━━ DATA FOR REVIEW

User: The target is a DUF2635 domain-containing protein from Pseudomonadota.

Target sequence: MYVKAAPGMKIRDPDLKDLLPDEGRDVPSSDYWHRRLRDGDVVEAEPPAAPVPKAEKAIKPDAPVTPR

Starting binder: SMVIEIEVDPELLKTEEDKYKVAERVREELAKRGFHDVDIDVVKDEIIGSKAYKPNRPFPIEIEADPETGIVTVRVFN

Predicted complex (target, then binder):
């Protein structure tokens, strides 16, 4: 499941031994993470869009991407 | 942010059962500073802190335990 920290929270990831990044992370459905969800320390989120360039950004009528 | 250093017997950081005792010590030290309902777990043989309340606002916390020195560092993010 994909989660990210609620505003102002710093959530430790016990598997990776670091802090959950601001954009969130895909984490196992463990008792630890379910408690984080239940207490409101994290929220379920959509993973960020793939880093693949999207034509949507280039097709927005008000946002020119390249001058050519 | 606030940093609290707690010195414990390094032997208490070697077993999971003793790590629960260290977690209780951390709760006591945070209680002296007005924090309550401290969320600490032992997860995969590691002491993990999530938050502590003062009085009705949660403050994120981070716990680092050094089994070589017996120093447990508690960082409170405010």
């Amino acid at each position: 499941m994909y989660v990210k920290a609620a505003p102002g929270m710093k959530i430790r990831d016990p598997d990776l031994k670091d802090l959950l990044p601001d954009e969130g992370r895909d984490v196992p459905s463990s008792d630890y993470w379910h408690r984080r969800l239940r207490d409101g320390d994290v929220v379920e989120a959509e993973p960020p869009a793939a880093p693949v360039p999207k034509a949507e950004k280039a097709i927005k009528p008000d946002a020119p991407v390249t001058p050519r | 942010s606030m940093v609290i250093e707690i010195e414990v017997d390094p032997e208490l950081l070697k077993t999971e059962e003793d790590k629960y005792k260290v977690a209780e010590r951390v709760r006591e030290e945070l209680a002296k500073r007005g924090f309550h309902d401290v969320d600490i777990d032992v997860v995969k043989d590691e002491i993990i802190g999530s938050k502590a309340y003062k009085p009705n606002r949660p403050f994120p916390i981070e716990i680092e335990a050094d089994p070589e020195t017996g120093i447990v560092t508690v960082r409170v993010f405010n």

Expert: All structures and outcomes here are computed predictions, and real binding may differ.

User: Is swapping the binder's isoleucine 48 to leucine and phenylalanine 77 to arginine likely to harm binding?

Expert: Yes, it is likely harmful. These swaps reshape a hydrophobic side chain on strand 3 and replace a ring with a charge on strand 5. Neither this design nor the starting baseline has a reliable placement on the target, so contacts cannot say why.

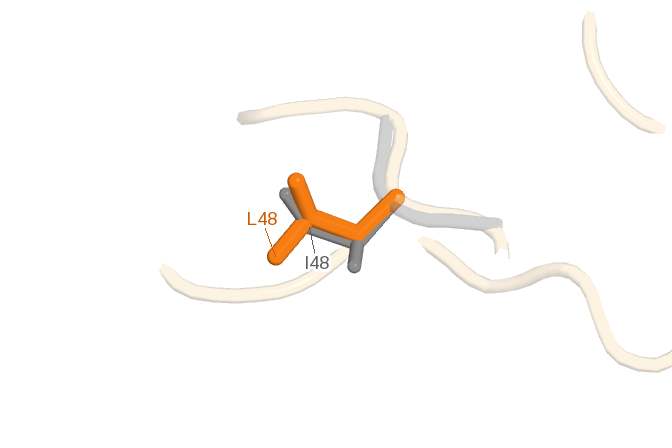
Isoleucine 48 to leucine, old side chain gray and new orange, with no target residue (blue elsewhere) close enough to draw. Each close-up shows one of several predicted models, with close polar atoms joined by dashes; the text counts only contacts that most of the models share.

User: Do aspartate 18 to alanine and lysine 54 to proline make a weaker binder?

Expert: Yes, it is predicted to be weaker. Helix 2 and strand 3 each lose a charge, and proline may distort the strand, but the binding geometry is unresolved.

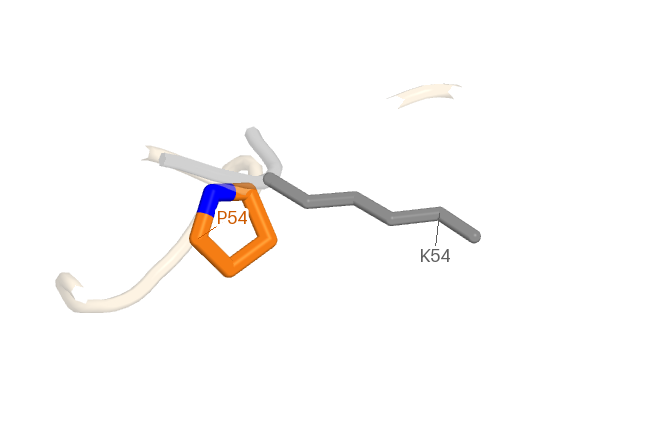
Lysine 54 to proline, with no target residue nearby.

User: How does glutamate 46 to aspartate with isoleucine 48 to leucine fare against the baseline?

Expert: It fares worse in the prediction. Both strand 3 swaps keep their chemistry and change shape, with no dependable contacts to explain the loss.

━━━━

PROBLEM TO SOLVE
The first line of the data, the line with "Predicted complex (target, then", and all lines in between are to be copied exactly. Leave out everything else.

TASK SOLUTION
User: The target is a DUF2635 domain-containing protein from Pseudomonadota.

Target sequence: MYVKAAPGMKIRDPDLKDLLPDEGRDVPSSDYWHRRLRDGDVVEAEPPAAPVPKAEKAIKPDAPVTPR

Starting binder: SMVIEIEVDPELLKTEEDKYKVAERVREELAKRGFHDVDIDVVKDEIIGSKAYKPNRPFPIEIEADPETGIVTVRVFN

Predicted complex (target, then binder):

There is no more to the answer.